▶ _Material provided_
┄┄┄┄┄┄┄┄┄┄┄┄┄┄┄┄┄┄┄┄
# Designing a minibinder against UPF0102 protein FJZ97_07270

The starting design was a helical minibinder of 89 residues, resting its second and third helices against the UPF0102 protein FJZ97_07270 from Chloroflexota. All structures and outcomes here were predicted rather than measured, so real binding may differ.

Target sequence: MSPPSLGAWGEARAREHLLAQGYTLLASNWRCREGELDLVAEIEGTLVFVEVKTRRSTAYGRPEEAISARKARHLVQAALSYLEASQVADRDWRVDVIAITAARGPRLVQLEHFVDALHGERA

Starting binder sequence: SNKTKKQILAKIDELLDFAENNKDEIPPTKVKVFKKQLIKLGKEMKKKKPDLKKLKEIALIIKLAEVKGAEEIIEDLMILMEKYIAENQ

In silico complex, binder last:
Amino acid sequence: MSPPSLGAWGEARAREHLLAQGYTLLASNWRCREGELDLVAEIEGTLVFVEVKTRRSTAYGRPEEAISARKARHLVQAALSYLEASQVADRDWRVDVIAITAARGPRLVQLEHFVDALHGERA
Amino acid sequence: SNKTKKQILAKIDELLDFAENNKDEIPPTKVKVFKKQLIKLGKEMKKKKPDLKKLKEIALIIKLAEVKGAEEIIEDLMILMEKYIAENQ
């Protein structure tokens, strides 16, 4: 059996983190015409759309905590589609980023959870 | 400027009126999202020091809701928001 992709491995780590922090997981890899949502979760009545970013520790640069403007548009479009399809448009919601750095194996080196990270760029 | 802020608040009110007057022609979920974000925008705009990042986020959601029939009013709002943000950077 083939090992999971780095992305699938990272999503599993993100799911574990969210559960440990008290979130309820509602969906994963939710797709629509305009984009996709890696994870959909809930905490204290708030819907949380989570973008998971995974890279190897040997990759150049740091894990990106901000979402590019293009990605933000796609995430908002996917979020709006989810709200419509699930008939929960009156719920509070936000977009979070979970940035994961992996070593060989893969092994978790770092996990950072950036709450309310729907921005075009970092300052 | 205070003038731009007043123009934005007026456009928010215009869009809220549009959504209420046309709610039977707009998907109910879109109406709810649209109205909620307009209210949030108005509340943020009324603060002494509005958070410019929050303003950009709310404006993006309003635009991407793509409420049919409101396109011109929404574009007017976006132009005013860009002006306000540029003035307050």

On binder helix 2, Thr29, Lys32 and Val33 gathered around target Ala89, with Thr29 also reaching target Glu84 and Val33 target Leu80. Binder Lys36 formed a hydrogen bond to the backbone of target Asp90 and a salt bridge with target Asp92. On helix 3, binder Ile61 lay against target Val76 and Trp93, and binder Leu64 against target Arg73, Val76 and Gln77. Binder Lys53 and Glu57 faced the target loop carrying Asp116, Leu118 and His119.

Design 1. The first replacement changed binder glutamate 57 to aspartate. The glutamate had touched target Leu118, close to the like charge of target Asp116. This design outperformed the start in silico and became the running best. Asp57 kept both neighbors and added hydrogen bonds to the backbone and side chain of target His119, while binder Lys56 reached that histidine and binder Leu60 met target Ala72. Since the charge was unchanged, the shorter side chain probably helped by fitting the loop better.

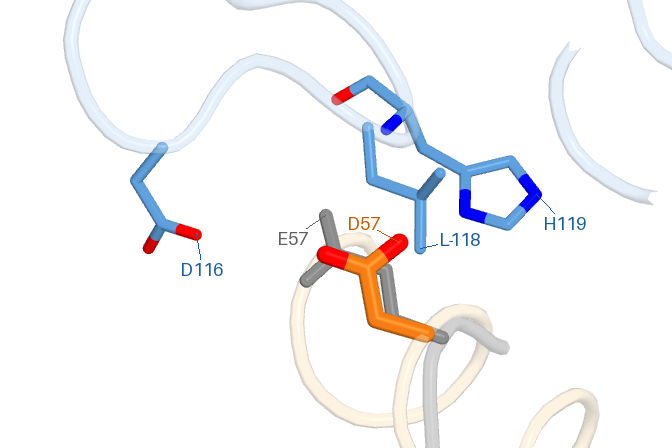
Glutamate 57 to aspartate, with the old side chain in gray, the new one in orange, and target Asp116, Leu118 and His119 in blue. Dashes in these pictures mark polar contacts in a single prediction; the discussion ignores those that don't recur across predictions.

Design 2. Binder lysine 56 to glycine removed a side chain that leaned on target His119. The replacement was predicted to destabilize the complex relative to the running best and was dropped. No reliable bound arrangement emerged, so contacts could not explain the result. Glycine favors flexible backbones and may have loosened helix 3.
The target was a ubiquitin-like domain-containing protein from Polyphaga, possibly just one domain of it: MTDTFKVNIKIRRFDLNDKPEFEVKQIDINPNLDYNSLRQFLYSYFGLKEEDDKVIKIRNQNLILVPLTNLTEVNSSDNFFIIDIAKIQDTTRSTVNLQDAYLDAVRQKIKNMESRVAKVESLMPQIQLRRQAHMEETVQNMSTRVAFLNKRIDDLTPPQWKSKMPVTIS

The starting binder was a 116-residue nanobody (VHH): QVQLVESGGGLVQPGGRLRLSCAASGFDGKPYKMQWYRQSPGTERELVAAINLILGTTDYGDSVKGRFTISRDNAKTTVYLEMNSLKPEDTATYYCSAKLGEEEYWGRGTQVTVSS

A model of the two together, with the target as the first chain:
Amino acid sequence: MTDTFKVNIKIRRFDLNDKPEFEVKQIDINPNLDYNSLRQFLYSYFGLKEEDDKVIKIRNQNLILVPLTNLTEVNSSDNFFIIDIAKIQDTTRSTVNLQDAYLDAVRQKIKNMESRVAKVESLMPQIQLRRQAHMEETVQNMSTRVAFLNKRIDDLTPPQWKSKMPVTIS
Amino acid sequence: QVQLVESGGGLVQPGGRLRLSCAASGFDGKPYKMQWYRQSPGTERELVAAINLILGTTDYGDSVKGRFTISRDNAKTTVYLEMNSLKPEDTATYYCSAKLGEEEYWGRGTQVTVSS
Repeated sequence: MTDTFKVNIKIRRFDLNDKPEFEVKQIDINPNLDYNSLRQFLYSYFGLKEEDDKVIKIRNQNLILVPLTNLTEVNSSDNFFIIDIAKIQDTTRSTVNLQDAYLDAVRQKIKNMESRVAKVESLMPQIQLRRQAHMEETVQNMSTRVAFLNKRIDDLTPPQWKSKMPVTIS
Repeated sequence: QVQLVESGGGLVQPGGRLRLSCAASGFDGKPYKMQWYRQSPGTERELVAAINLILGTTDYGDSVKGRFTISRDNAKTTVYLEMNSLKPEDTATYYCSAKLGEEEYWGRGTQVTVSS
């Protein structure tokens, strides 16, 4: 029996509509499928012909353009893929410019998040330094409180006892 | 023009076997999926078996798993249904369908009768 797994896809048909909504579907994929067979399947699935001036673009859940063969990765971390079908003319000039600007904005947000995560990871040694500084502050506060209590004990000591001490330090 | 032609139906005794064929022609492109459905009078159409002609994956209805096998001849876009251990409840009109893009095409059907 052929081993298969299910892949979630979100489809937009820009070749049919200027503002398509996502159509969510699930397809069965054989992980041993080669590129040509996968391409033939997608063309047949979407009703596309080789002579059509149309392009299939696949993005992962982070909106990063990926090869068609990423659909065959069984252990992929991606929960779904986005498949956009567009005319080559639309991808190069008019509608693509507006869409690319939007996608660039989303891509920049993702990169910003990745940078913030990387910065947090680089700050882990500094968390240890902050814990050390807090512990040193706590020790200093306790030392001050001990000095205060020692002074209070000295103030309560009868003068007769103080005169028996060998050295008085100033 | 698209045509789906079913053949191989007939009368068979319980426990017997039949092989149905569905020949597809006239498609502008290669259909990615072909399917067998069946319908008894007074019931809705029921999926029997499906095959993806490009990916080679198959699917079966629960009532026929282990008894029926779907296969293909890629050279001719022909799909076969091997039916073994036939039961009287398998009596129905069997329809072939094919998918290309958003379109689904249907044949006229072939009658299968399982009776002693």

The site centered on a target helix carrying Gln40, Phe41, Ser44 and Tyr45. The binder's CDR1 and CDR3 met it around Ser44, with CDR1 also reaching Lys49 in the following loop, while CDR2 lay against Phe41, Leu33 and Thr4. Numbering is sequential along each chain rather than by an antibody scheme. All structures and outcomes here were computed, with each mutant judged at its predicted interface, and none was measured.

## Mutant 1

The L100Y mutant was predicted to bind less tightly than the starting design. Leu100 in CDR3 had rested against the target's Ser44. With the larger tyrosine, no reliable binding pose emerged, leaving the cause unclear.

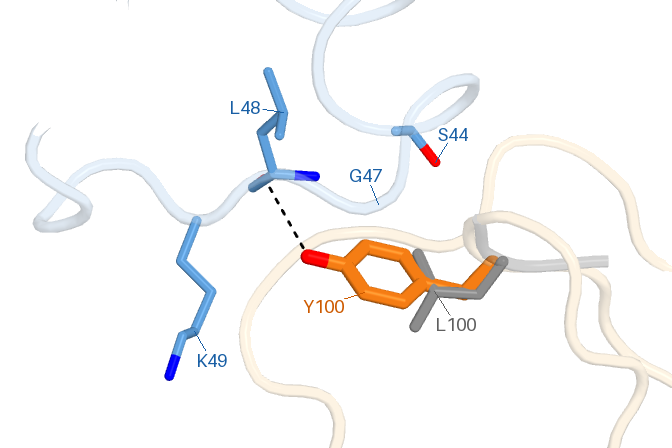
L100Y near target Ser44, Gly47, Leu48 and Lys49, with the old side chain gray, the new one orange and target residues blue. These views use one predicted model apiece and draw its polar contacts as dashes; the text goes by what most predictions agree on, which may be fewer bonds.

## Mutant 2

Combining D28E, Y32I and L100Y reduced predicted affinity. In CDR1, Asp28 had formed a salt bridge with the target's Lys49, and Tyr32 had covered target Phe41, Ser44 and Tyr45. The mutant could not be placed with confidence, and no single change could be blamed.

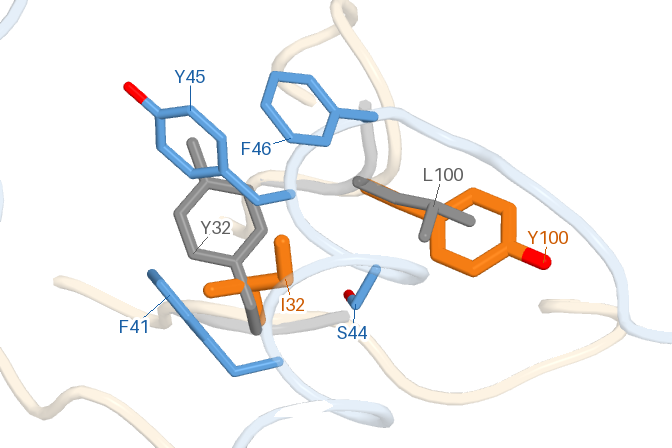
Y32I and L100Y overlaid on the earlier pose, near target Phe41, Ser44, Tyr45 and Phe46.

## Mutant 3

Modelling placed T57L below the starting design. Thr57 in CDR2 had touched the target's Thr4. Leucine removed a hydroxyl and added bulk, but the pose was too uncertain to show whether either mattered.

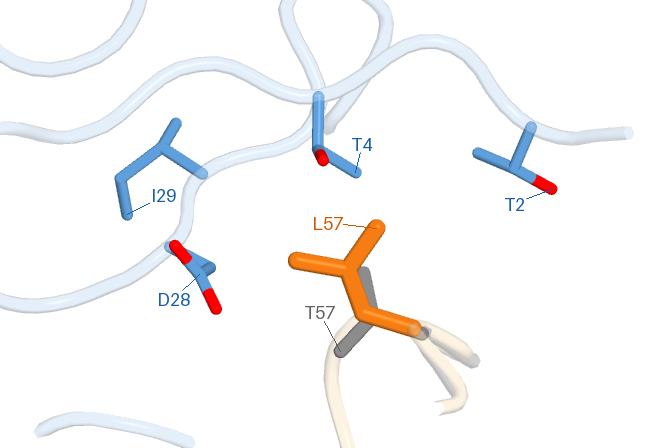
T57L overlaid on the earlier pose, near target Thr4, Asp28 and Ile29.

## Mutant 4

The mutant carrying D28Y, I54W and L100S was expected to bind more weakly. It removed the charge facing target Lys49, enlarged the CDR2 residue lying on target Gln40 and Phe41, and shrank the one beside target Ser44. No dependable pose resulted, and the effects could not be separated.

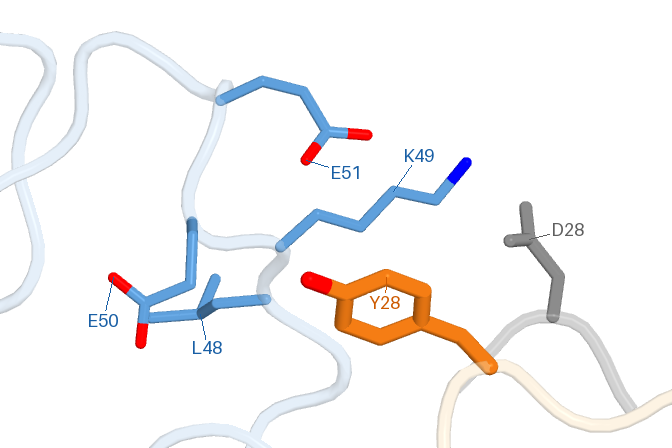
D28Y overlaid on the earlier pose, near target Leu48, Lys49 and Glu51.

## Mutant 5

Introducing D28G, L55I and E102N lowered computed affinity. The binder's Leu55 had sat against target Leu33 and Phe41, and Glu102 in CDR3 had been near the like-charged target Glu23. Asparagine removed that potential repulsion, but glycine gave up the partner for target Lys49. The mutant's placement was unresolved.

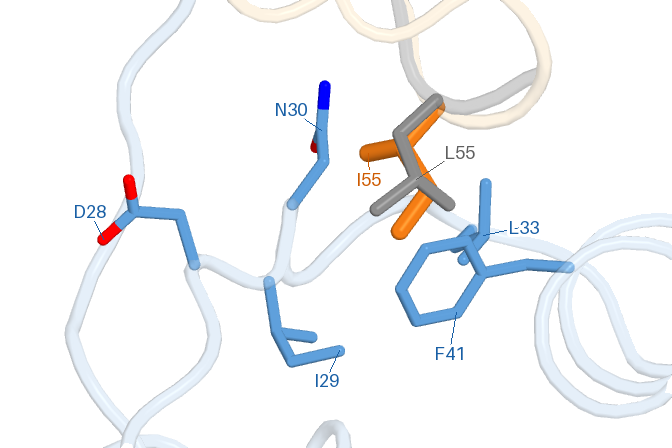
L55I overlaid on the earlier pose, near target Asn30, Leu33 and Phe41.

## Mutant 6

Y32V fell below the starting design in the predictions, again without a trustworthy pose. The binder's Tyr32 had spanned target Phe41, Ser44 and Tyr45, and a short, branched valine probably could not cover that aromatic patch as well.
┄┄┄┄┄┄┄┄┄┄┄┄┄┄┄┄┄┄┄┄
▶ _What you have to do_
Each line from the top of the records above through the line containing "The starting design was" needs to be transcribed exactly, and no line after it.

▶ _Answer below_
# Designing a minibinder against UPF0102 protein FJZ97_07270

The starting design was a helical minibinder of 89 residues, resting its second and third helices against the UPF0102 protein FJZ97_07270 from Chloroflexota. All structures and outcomes here were predicted rather than measured, so real binding may differ.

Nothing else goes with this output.